::: SOURCE DATA

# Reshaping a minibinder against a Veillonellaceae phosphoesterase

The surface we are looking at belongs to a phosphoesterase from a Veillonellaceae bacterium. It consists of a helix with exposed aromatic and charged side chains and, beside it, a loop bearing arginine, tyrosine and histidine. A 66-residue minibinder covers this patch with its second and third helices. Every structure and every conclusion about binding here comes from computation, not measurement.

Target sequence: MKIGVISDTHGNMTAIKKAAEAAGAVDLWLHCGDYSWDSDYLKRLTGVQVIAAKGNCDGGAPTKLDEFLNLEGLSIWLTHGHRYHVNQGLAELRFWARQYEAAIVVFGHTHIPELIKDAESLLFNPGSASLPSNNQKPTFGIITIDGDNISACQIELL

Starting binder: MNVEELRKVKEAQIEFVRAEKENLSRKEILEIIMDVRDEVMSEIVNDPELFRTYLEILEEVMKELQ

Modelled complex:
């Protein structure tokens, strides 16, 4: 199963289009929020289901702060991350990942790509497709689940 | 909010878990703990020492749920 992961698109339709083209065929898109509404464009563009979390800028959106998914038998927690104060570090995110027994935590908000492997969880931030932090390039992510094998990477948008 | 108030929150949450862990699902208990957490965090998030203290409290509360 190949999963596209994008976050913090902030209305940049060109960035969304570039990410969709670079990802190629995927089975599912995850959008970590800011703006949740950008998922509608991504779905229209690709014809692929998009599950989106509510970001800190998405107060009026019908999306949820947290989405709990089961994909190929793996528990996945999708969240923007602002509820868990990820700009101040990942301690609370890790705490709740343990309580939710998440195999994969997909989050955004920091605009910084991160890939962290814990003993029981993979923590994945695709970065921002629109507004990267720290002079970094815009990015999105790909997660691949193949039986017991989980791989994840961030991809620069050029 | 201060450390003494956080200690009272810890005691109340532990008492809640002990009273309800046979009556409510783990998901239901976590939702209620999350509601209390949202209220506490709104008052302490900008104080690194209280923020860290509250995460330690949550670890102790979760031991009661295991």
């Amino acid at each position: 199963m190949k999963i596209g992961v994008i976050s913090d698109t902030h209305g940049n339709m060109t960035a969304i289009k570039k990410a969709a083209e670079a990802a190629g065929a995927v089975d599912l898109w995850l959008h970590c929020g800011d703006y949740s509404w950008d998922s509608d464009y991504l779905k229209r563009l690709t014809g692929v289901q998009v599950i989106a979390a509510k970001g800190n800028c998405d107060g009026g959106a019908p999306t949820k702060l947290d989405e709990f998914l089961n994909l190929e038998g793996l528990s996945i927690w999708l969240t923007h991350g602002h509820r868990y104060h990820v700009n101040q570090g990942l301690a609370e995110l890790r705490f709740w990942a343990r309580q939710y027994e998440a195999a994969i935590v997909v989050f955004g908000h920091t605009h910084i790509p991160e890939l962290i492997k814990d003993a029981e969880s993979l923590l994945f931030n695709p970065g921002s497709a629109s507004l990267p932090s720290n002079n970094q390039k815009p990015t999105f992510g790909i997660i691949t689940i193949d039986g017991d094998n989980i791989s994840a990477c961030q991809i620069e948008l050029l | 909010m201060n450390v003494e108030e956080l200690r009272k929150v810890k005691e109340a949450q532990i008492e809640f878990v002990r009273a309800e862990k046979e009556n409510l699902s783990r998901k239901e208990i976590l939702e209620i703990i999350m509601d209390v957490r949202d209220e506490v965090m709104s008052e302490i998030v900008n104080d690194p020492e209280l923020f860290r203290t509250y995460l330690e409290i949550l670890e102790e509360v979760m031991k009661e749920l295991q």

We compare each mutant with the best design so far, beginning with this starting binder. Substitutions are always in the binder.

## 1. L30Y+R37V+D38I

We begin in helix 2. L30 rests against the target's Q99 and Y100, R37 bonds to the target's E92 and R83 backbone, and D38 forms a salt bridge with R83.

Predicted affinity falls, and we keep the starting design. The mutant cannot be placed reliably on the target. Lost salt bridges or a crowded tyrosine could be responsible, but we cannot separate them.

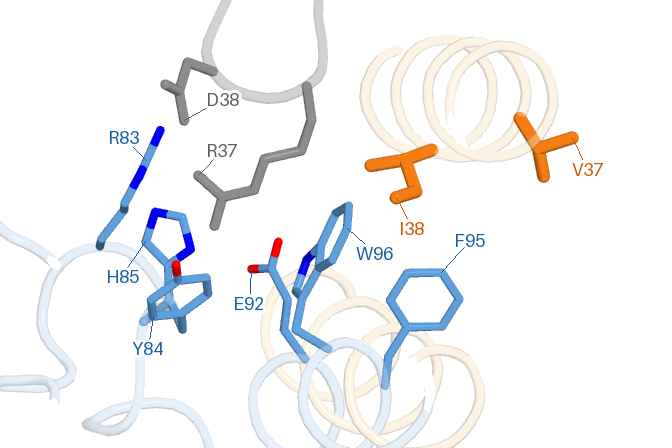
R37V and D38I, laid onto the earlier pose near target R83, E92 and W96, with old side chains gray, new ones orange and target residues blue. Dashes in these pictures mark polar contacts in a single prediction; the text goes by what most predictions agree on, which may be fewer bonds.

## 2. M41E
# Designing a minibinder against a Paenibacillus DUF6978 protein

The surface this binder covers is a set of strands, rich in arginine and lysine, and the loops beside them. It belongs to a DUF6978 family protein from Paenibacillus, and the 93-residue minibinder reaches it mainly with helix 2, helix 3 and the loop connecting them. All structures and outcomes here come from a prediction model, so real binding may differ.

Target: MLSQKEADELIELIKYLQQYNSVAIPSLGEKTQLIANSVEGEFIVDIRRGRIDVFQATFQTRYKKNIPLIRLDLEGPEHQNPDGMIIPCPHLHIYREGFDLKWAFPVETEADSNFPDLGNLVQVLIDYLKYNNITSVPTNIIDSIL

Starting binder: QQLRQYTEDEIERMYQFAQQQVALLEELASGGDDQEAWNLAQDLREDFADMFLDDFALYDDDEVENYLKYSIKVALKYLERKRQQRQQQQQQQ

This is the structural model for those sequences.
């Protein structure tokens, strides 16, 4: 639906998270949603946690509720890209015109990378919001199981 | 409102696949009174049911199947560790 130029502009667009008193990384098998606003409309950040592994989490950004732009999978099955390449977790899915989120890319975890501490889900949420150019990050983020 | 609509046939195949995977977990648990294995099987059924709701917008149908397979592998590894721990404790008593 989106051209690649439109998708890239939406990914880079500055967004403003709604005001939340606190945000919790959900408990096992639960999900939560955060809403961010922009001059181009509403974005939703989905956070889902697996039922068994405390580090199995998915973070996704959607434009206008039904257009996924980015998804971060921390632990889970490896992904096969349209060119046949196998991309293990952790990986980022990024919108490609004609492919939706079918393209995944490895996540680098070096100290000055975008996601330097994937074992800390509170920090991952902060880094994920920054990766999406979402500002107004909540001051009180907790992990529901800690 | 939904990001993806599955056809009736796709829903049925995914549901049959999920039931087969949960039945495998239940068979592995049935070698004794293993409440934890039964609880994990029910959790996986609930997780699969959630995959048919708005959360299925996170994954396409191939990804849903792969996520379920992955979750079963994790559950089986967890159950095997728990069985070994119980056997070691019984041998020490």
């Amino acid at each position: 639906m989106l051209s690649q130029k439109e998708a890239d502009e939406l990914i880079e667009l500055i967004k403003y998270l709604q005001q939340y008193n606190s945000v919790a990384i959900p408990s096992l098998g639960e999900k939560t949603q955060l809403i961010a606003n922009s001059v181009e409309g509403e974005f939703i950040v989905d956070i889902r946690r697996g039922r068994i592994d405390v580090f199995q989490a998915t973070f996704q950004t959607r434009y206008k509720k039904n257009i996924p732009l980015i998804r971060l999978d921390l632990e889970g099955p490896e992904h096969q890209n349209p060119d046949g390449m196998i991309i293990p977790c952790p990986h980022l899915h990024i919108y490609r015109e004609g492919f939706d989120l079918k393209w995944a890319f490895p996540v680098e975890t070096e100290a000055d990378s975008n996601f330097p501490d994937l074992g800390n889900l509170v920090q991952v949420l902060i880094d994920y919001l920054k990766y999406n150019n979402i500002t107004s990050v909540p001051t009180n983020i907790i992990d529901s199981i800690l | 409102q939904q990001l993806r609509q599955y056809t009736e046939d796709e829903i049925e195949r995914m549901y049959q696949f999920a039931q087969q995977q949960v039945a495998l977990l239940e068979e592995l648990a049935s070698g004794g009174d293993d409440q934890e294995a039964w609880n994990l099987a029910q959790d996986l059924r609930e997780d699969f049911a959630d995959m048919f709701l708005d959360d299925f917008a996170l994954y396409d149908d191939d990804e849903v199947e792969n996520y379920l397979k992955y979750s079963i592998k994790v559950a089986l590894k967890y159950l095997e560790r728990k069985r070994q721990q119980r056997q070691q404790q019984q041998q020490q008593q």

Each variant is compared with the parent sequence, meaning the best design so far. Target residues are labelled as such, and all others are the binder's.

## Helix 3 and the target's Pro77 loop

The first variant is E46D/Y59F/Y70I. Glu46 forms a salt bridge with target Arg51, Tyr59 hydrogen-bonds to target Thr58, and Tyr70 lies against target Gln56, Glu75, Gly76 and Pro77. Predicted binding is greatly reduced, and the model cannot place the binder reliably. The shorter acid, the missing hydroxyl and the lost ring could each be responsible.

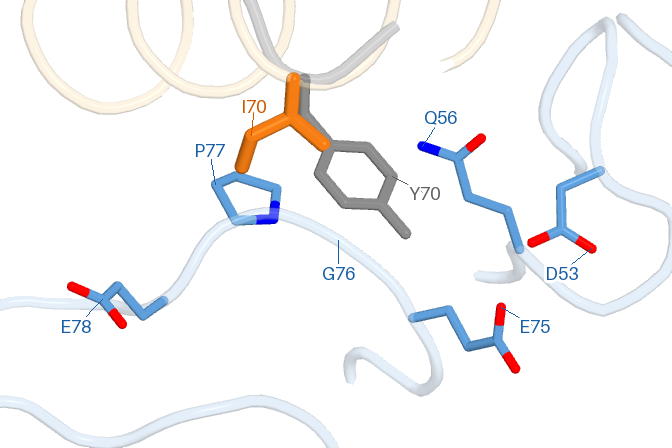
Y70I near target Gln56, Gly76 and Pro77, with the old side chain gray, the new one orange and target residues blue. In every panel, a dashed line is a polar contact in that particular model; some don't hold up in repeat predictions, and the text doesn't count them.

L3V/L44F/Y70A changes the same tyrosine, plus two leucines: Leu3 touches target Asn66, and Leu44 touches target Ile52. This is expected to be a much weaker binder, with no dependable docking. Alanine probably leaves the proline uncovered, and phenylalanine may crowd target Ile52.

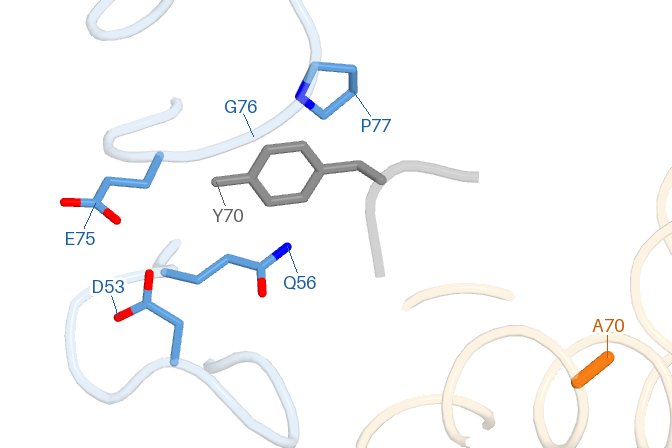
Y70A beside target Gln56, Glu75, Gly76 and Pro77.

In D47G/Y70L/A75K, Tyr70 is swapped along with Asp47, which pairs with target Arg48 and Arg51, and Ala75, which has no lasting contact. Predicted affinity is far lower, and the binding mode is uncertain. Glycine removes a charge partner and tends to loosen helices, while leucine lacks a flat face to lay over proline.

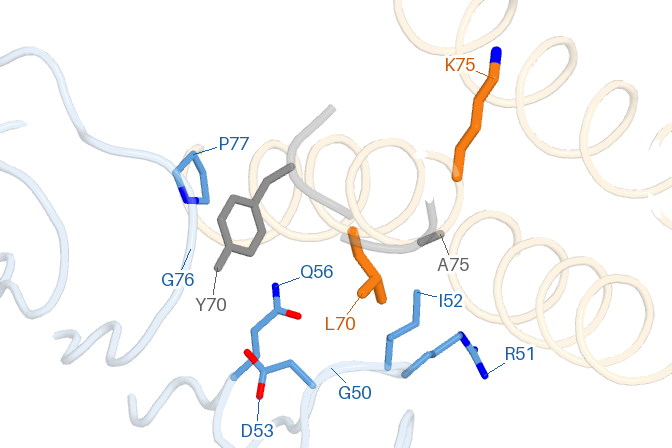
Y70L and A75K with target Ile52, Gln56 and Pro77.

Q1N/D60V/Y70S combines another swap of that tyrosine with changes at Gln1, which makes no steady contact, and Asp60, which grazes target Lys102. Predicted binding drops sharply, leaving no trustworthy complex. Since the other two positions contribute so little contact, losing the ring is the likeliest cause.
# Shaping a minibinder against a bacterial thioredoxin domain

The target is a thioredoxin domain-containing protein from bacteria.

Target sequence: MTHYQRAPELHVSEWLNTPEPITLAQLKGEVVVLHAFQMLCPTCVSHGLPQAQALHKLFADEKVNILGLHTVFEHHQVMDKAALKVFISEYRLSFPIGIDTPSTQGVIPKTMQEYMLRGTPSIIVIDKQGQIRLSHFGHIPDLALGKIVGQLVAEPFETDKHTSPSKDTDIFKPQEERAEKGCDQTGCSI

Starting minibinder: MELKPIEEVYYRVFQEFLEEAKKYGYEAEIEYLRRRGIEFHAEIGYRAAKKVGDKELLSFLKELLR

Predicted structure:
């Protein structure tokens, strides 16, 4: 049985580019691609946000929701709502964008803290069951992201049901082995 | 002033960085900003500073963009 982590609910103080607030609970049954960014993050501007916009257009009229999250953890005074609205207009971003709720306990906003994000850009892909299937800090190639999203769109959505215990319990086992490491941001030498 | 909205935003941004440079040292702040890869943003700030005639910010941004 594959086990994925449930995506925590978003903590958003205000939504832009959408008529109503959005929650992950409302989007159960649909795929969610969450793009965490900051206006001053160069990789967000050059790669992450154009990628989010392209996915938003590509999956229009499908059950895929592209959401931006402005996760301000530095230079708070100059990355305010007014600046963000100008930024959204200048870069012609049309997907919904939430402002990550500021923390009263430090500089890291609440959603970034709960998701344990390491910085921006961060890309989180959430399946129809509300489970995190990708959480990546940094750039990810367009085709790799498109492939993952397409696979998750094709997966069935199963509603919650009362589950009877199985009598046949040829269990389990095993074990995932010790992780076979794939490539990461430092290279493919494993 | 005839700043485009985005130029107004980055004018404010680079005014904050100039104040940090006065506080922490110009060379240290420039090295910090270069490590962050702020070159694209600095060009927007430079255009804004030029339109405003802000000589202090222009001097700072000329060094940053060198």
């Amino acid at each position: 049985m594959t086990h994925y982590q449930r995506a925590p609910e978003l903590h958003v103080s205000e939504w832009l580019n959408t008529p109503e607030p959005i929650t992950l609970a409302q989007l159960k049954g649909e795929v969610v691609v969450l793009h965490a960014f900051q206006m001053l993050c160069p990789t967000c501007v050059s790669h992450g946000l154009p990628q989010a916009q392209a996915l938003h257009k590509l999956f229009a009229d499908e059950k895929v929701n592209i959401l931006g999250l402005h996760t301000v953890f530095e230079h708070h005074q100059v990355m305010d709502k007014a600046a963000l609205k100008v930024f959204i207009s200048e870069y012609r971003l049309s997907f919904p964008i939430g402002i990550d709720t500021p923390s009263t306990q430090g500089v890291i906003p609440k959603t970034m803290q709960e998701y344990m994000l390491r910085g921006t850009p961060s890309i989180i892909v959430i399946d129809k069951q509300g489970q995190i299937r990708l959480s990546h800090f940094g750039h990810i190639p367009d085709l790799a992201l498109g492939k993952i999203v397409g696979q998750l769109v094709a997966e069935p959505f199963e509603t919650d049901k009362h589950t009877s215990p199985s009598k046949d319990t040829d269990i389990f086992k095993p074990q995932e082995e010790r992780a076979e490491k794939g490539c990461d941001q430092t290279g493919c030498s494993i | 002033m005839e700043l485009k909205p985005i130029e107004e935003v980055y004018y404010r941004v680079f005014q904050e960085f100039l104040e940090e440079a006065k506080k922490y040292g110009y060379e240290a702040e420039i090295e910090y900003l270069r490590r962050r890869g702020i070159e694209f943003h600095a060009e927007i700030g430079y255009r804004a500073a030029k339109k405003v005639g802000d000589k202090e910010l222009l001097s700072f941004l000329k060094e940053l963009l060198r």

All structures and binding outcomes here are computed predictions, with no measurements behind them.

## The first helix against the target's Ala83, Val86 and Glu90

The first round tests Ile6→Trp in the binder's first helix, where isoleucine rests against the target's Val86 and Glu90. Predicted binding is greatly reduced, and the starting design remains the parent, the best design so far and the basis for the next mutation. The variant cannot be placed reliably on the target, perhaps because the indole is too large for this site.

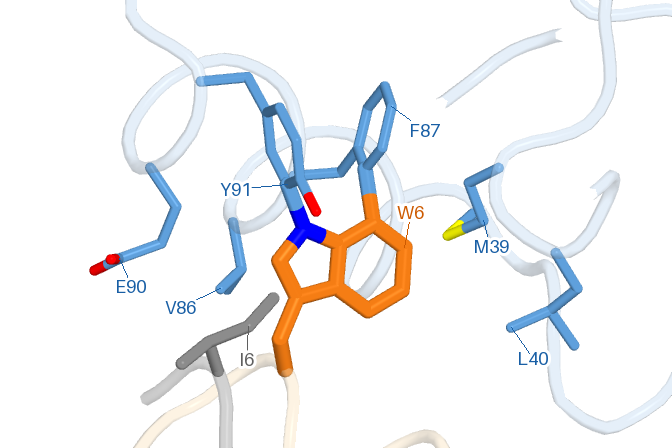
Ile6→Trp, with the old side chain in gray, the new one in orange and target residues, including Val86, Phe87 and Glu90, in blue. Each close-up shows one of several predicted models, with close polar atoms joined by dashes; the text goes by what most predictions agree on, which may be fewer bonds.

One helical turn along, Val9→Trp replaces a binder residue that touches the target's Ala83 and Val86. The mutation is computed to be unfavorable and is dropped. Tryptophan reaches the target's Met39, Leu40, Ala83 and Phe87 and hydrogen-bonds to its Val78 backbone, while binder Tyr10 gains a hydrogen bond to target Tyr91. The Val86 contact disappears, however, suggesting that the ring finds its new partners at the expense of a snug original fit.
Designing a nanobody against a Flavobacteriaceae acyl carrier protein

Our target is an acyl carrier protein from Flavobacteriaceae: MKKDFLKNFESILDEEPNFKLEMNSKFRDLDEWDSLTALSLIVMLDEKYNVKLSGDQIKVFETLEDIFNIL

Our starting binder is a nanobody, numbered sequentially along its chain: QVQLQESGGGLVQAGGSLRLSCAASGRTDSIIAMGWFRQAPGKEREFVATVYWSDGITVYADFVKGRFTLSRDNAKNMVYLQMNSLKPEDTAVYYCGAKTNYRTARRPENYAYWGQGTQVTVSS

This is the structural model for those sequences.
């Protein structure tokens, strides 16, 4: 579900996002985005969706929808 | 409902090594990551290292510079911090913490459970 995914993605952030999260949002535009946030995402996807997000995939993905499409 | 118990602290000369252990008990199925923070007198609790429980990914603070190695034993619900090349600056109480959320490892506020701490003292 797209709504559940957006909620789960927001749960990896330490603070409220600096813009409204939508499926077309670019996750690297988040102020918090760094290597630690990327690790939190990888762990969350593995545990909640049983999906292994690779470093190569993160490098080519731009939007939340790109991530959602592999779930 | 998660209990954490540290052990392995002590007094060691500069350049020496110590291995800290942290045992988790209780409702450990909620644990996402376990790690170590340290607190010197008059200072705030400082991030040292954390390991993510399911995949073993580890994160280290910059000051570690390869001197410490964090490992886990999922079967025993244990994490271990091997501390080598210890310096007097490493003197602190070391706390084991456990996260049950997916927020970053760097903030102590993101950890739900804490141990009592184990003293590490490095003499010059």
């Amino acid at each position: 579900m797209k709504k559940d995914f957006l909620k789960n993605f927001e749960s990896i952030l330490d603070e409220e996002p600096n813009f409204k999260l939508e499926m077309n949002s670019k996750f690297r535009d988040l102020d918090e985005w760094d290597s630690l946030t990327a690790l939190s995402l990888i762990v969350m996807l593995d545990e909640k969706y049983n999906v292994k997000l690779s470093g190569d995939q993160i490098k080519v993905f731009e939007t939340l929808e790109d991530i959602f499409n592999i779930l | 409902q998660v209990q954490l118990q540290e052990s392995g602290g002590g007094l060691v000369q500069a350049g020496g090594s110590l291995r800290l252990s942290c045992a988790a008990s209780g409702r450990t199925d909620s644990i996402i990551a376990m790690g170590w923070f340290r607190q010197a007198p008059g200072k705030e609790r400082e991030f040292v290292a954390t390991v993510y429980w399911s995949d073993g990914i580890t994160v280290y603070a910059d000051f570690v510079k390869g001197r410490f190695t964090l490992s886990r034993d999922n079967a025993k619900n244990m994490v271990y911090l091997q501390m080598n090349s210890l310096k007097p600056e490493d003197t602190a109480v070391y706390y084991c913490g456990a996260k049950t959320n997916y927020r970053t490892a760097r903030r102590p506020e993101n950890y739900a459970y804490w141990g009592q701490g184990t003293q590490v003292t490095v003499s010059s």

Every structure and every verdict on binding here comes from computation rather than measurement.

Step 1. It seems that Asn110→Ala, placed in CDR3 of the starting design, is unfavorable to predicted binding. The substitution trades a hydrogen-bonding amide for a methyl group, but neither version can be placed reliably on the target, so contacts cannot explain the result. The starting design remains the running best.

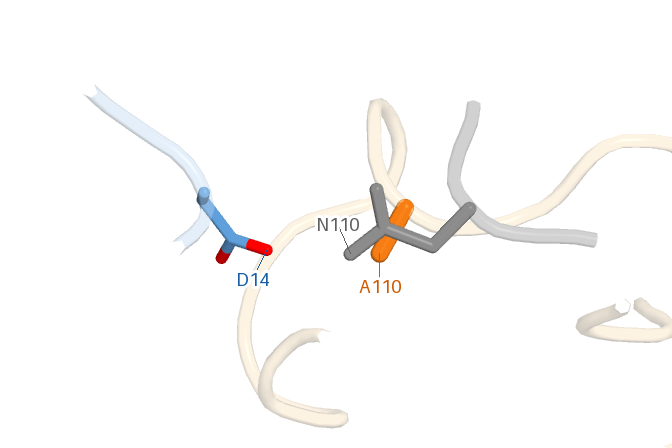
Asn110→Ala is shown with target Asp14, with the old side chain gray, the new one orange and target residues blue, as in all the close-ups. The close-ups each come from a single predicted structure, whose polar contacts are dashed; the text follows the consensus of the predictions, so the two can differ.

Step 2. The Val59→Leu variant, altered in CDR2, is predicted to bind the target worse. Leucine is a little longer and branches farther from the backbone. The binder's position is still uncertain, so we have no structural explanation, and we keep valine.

::::::

* **YOUR OBJECTIVE**:
Please go through the entries and show every line with the word "remains".

* **ANSWER BOX**:
The first round tests Ile6→Trp in the binder's first helix, where isoleucine rests against the target's Val86 and Glu90. Predicted binding is greatly reduced, and the starting design remains the parent, the best design so far and the basis for the next mutation. The variant cannot be placed reliably on the target, perhaps because the indole is too large for this site.
Step 1. It seems that Asn110→Ala, placed in CDR3 of the starting design, is unfavorable to predicted binding. The substitution trades a hydrogen-bonding amide for a methyl group, but neither version can be placed reliably on the target, so contacts cannot explain the result. The starting design remains the running best.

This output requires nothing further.